(Reuters) –
The U.S. central bank can begin reducing interest rates “sometime in the third quarter” of 2024 if inflation falls as expected, Atlanta Federal Reserve President Raphael Bostic said on Friday, pushing back against expectations of an imminent move but outlining a deliberative process that will gather steam in coming weeks.
Bostic said he expects inflation, as measured by the personal consumption expenditures (PCE) price index, to end 2024 at around 2.4%, enough progress towards the Fed’s 2% target to warrant two quarter-percentage-point rate cuts over the second half of next year.
“I’m not really feeling that this is an imminent thing,” Bostic said in an interview with Reuters, with policymakers still needing “several months” to accumulate enough data and confidence that inflation will continue to fall before moving away from the policy rate’s current 5.25%-5.50% range.
But Bostic also said he has asked his staff to begin discussing principles and thresholds to help frame the debate.
“We’ve got to figure out definitionally what the ‘neighborhood’ looks like” where the inflation outlook is such that rate cuts are warranted, Bostic said. “Over the next several weeks … I think we are going to start talking about that.”
CAUTIOUS APPROACH
Bostic’s remarks put detail around a policy shift that the Fed began at its policy meeting this week, when officials agreed that, absent another inflation shock, the current policy rate is high enough to curb the price pressures they have been battling for two years.
Investors have run with the comparatively dovish tone that Fed Chair Jerome Powell struck at a press conference after the end of the meeting on Wednesday, pushing down market-based interest rates and increasing bets the central bank will begin to reduce interest rates at its meeting in March.

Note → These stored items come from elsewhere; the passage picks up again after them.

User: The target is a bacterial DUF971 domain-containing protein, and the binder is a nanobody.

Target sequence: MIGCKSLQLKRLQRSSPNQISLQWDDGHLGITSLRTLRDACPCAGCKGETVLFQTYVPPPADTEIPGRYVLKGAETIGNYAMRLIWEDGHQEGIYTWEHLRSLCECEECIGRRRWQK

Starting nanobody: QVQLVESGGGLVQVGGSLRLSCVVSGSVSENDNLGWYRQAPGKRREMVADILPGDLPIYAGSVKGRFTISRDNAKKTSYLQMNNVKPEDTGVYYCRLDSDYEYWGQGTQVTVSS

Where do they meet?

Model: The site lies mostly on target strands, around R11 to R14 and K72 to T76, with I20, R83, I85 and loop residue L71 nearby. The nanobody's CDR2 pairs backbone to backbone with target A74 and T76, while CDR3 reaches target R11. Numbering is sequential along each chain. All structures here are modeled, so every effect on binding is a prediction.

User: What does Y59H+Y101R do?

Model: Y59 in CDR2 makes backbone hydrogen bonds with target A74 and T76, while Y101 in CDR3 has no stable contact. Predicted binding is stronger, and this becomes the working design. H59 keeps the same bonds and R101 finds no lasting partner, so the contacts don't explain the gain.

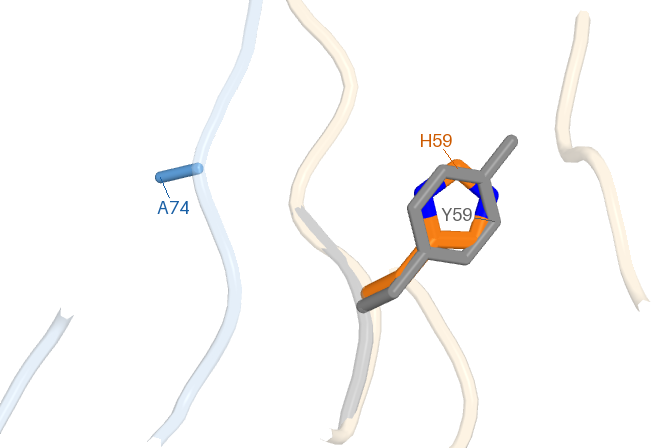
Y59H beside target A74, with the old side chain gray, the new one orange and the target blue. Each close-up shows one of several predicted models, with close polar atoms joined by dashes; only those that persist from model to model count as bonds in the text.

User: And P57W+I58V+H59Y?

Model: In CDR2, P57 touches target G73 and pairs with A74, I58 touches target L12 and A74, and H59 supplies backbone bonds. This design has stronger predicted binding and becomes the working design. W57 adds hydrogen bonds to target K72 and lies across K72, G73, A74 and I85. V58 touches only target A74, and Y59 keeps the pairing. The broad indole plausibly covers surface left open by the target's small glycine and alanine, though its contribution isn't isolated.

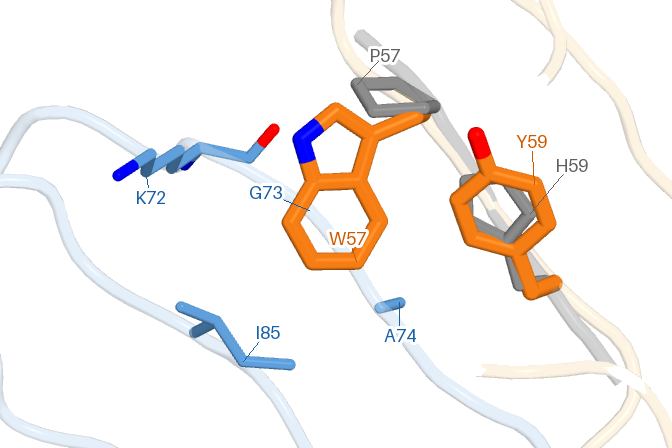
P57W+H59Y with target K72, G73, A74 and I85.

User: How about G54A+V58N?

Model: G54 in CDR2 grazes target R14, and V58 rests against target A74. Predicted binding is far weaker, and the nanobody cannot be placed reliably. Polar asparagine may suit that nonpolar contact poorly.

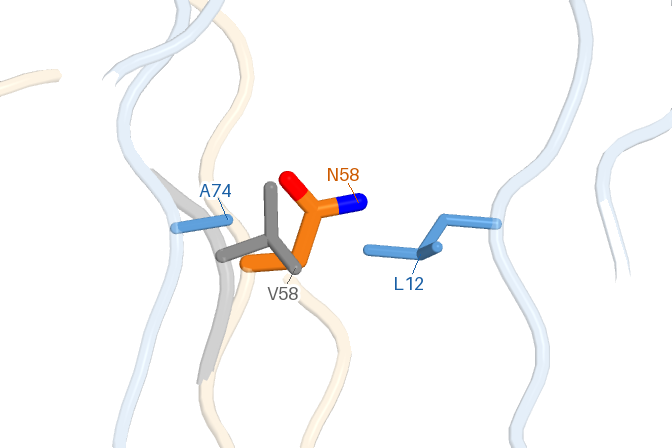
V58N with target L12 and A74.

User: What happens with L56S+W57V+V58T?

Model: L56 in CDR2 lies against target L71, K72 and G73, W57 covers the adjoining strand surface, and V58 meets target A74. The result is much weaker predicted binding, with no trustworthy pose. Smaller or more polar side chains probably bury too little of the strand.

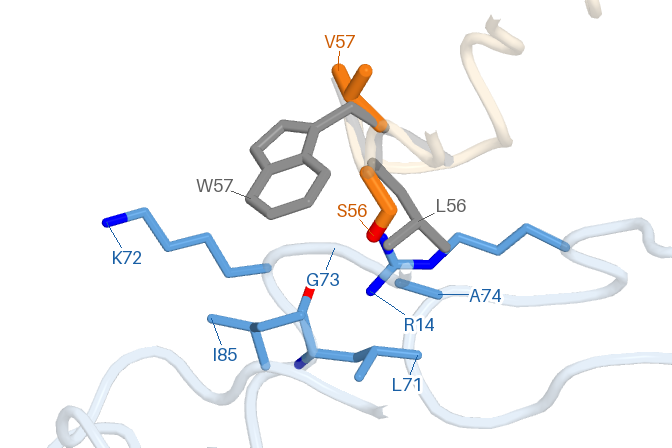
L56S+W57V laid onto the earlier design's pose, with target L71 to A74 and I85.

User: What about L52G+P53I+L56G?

The comments from Bostic, a voting member of the central bank’s policy-setting Federal Open Market Committee (FOMC) next year, are potentially telling in that regard. He was ready to stop raising rates earlier than his colleagues, saying as of this past June that he felt monetary policy was already restrictive enough – before the FOMC raised the policy rate by another quarter of a percentage point at its July meeting.
Bostic also said that inflation has fallen faster than he anticipated since then, despite continued growth in an economy he feels will skirt any appreciable rise in the unemployment rate, delivering the “soft landing” hoped for by the Fed.
But just as he was cautious about raising rates too far, Bostic said he will be cautious about cutting them too soon. He said he wants to be sure inflation is fully contained before lowering borrowing costs, and avoid being “surprised.” Indeed, his outlook for two 25-basis-point rate cuts is less than the 75 basis points or more in cuts seen by many of his colleagues.
“We’ve been getting close to the neighborhood,” Bostic said, adding that he regarded the three- and six-month measures of inflation as “useful markers” for the discussion. Those measures currently stand at around 2.5% for the PCE price index excluding food and energy items, considered by many officials as an important guide to underlying inflation.
But “I am going to try not to presuppose anything at this point,” he said. “We’ve been surprised throughout the pandemic on a number of fronts, some to the good and some to the bad. And so I just don’t want to get anchored too much.”
BALANCED RISKS
But Bostic said he wanted to be prepared to move more quickly, if needed, in an environment where he felt risks to the economy had become “fairly balanced” between inflation proving stronger than expected – the main worry of policymakers since 2021 – and a deeper-than-anticipated blow to jobs or growth.
“The risk that inflation is going to spike has really, I think, declined significantly. It is not zero, but it is lower,” Bostic said, with the easing of price pressures allowing room to “think about the risks to both sides of the mandate.”
By statute the Fed is responsible for maintaining stable prices and maximum employment.
Bostic said that in conversations with businesses “no one is talking to me as if large job losses are imminent,” and he expects the unemployment rate to end the year at 4% – low by historic standards in the U.S. and only a modest rise from the current 3.7%.
But “that is something I’m going to keep an ear out for in the next three to six months to see if that changes,” he said. “We want to make sure we are not triggering something that leads to losses that wouldn’t be necessary for us to get to the 2% target.”